More fundamental, Cambodia’s finances were also in flux. As its economy and society developed, the government could no longer rely chiefly on foreign aid and private donations for its state operations. 

Annual tax revenue as a percentage of GDP climbed from about 10% in 2010 to almost 20% in 2019, at the same time as the country’s GDP rose from $11.2 billion to $27 billion over the same period, according to World Bank data. 

Put differently, Cambodia had to accept modern ways of state revenue collection and expenditure, making donations from the tycoons less important for the government. 

It should be stressed that tycoon philanthropy remains sine non qua to the CPP’s power, with the ruling party boasting of a meritorious philanthropic state, where all social good is presented as stemming from the CPP, rather than a welfare state where the ruling party is a mere administer of citizen rights.  

Last October, after deadly flooding, the CPP organized a business whip-round to collect an estimated $6 million for relief efforts. 

If Cambodia’s tycoons aren’t as important as they once were to Hun Sen, and now are seen as a source of embarrassment to his government, a coming purge makes sense.  

Supporters of the ruling Cambodian People’s Party at a campaign rally in Phnom Penh on July 27, 2018. With no opposition, Hun Sen does not have to rely on the support of tycoons as much as he did in the past.

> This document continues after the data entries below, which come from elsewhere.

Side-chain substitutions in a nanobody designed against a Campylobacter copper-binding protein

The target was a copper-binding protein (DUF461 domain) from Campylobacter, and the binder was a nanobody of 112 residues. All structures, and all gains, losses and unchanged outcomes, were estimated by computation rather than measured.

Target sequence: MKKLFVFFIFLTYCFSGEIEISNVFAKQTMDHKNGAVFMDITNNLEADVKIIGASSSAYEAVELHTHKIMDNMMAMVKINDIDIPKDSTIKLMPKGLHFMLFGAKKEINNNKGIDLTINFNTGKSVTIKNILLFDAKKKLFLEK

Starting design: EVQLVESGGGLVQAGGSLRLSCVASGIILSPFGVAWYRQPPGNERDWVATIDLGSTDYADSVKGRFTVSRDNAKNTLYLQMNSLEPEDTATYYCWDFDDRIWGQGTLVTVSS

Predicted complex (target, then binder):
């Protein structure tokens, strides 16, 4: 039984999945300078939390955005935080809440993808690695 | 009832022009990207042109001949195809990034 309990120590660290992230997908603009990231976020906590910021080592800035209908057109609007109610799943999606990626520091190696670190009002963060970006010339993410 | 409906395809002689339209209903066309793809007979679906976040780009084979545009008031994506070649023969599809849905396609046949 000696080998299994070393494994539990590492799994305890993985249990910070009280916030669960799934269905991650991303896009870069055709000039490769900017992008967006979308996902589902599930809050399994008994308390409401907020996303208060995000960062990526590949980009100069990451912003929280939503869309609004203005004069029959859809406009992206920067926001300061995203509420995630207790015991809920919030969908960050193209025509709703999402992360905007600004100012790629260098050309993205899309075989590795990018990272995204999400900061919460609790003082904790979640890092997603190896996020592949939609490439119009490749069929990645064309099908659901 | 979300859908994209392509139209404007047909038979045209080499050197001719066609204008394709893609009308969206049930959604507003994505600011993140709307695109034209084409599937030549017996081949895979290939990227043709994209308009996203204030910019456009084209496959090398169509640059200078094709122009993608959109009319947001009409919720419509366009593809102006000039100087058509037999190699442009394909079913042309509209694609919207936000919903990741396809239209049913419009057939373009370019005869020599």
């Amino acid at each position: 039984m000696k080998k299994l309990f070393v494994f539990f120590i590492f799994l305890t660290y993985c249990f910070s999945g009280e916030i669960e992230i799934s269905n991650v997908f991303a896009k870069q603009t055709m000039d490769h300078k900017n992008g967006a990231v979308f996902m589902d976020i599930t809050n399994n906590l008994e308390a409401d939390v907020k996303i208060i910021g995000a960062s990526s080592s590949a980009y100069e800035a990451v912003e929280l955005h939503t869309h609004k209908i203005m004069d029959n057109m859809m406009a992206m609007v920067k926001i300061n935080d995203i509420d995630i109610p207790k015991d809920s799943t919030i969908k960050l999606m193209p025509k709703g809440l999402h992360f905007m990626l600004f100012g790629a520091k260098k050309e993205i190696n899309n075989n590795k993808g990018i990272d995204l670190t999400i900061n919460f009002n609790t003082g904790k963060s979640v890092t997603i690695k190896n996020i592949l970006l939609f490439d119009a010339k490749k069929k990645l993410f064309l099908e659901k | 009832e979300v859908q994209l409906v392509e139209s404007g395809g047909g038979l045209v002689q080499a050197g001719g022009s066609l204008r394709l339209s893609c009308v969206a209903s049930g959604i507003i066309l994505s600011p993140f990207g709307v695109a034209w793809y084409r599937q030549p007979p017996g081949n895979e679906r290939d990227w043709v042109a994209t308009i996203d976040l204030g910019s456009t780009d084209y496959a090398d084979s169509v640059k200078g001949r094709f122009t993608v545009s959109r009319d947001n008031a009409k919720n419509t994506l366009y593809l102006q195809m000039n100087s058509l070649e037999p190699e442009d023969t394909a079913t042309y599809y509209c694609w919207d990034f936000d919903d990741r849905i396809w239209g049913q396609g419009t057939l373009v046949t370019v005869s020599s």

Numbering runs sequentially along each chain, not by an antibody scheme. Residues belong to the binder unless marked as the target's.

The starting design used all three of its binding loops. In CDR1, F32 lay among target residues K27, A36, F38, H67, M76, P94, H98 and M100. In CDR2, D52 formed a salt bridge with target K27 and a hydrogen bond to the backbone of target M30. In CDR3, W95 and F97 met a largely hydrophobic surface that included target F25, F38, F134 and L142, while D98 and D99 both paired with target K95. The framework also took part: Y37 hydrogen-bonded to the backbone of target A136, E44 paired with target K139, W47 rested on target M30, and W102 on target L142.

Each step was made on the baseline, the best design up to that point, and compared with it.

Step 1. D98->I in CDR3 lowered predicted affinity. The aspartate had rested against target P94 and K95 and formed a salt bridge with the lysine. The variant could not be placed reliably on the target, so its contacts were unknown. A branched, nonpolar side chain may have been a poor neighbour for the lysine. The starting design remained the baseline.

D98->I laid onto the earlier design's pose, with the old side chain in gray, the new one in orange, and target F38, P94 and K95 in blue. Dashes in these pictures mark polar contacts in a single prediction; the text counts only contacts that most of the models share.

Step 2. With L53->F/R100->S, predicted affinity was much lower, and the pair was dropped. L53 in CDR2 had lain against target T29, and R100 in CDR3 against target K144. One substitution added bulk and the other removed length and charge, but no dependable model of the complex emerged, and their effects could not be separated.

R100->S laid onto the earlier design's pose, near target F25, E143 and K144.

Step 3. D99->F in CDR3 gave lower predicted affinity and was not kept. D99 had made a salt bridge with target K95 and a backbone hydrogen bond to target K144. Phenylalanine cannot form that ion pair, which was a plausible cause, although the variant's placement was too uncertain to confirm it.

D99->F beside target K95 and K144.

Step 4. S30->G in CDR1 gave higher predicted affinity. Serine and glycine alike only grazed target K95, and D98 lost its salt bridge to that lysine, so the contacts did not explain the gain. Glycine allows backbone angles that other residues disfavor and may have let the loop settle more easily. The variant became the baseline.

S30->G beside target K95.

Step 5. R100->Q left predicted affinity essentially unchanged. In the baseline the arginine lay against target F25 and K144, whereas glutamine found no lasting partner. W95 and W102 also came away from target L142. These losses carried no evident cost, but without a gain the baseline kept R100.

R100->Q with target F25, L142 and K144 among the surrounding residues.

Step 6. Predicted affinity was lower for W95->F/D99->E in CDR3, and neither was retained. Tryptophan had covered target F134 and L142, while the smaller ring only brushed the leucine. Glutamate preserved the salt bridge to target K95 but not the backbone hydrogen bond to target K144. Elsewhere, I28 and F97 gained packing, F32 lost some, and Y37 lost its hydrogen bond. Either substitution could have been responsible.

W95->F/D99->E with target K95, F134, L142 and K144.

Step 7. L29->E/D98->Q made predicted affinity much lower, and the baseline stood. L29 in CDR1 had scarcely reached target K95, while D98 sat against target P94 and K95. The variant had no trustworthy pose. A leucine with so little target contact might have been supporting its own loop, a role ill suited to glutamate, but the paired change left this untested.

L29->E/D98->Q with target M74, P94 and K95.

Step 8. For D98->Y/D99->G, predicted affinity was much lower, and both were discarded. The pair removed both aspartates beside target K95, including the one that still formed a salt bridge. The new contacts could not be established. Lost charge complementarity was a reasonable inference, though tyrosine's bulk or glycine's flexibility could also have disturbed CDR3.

Photo: AFP / Tang Chhin Sothy

There is now little chance that, if sidelined by Hun Sen, tycoons can take their money to a rival party, especially after the country’s only viable opposition party was forcibly dissolved in 2017. The prime minister’s rivals within the CPP, including Interior Minister Sar Kheng, have also seen their power fade in recent years. 

Hun Sen has also purged the military and police since 2018, streamlining the number of higher-ranked officials. Limiting the number of oknhas would not be out of character, then, and would most likely prompt the tycoons to once again have to demonstrate their loyalty to Hun Sen and his regime. 

By thinning the ranks of oknhas, it would also tighten the connections between ruling party and the tycoons who survive the purge. 

And the Cambodian government can use this purge in turn to bolster its populist narrative of being on the side of ordinary people – especially as the economy remains fragile during the pandemic – as well as being a regime that tackles corruption and soaring wealth inequality.  

All this is playing out as the country heads into local elections next year and a general election in 2023, which many analysts believe will be used as a plebiscite ahead of Hun Sen’s retirement as prime minister, after being in the post since 1985.